Section 20(9) of the Companies Act provides, inter alia, that if a court finds that any act by or on behalf of a company constitutes an unconscionable abuse of the juristic personality of the company as a separate entity, the court may declare that the company be deemed not to be a juristic person in respect of any right, obligation or liability of the company or of a shareholder of the company.
Takeaway
Groundswell Developments, Nortje and Horizon sought leave to appeal and when such leave was refused by the High Court, they approached the SCA to reconsider such order under section 17(2)(f) of the Superior Courts Act 10 of 2013. The SCA, in dismissing their application for reconsideration, affirmed the correctness of the findings of the High Court in terms of the unconscionable abuse of separate legal personality.
In a separate appeal, the SCA upheld the punitive costs order and confirmed that Nortje’s conduct amounted to an unconscionable abuse and that Brown had been a victim of Nortje’s “egregious scheme”.
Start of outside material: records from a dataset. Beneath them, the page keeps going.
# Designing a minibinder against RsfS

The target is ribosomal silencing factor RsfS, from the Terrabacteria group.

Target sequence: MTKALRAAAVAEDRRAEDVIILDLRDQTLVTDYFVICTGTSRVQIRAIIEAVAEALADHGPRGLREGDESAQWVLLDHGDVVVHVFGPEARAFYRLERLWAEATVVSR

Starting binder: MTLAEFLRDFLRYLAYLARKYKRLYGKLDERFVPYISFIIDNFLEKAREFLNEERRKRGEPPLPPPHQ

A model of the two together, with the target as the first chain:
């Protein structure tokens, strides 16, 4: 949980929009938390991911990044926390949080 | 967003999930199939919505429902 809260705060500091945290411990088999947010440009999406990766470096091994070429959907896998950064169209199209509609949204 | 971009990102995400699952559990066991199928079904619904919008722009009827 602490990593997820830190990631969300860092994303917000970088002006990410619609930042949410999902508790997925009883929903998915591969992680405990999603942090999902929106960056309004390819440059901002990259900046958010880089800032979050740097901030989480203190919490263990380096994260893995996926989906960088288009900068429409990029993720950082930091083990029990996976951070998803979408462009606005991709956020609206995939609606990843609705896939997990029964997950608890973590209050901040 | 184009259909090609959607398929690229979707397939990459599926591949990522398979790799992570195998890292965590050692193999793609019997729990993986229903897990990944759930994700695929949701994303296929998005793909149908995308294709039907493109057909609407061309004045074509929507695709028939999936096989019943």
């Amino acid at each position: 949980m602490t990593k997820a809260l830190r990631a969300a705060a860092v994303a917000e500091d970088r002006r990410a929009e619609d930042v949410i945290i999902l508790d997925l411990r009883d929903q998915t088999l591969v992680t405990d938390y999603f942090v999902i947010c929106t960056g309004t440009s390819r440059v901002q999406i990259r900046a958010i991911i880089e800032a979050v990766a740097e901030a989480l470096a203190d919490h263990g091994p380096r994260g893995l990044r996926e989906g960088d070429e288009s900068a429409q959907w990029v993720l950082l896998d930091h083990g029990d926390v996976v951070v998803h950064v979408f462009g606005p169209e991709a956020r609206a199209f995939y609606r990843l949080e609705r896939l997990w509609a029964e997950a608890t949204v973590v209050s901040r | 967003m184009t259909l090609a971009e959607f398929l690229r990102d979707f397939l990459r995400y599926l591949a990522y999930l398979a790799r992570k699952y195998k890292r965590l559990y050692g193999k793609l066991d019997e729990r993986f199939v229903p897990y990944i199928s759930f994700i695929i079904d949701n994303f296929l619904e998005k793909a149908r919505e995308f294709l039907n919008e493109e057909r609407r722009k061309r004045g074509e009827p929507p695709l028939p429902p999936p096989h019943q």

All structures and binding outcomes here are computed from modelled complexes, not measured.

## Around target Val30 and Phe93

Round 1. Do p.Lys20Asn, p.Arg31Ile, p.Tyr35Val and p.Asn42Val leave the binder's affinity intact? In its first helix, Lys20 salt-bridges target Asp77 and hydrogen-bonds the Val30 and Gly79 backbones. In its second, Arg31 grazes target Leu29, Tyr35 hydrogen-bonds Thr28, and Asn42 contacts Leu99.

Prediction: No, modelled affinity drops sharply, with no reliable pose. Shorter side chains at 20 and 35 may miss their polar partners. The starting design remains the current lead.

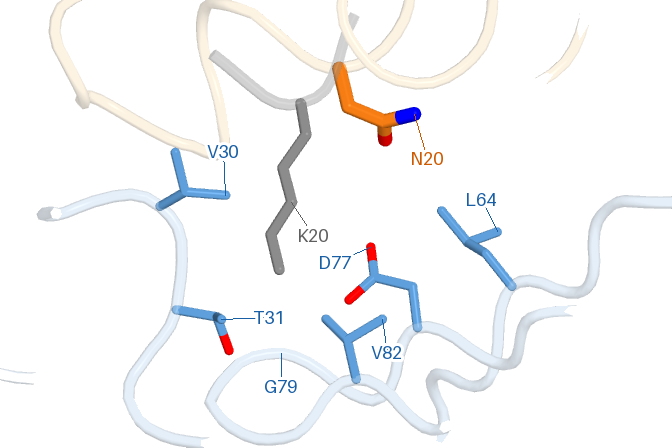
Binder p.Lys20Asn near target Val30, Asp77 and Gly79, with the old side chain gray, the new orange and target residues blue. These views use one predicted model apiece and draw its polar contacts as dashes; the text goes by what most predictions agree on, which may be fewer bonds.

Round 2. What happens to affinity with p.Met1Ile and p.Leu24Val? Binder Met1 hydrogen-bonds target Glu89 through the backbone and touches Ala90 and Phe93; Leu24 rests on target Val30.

Groundswell is a practical affirmation that section 20(9) of the Companies Act equips courts to protect the integrity of company law. By departing from the notion of separate legal personality and piercing the corporate veil in circumstances where the corporate form is misused, courts reinforce, rather than undermine, the principle of separate legal personality. The veil remains in place for honest business and is only lifted or pierced when worn as a disguise.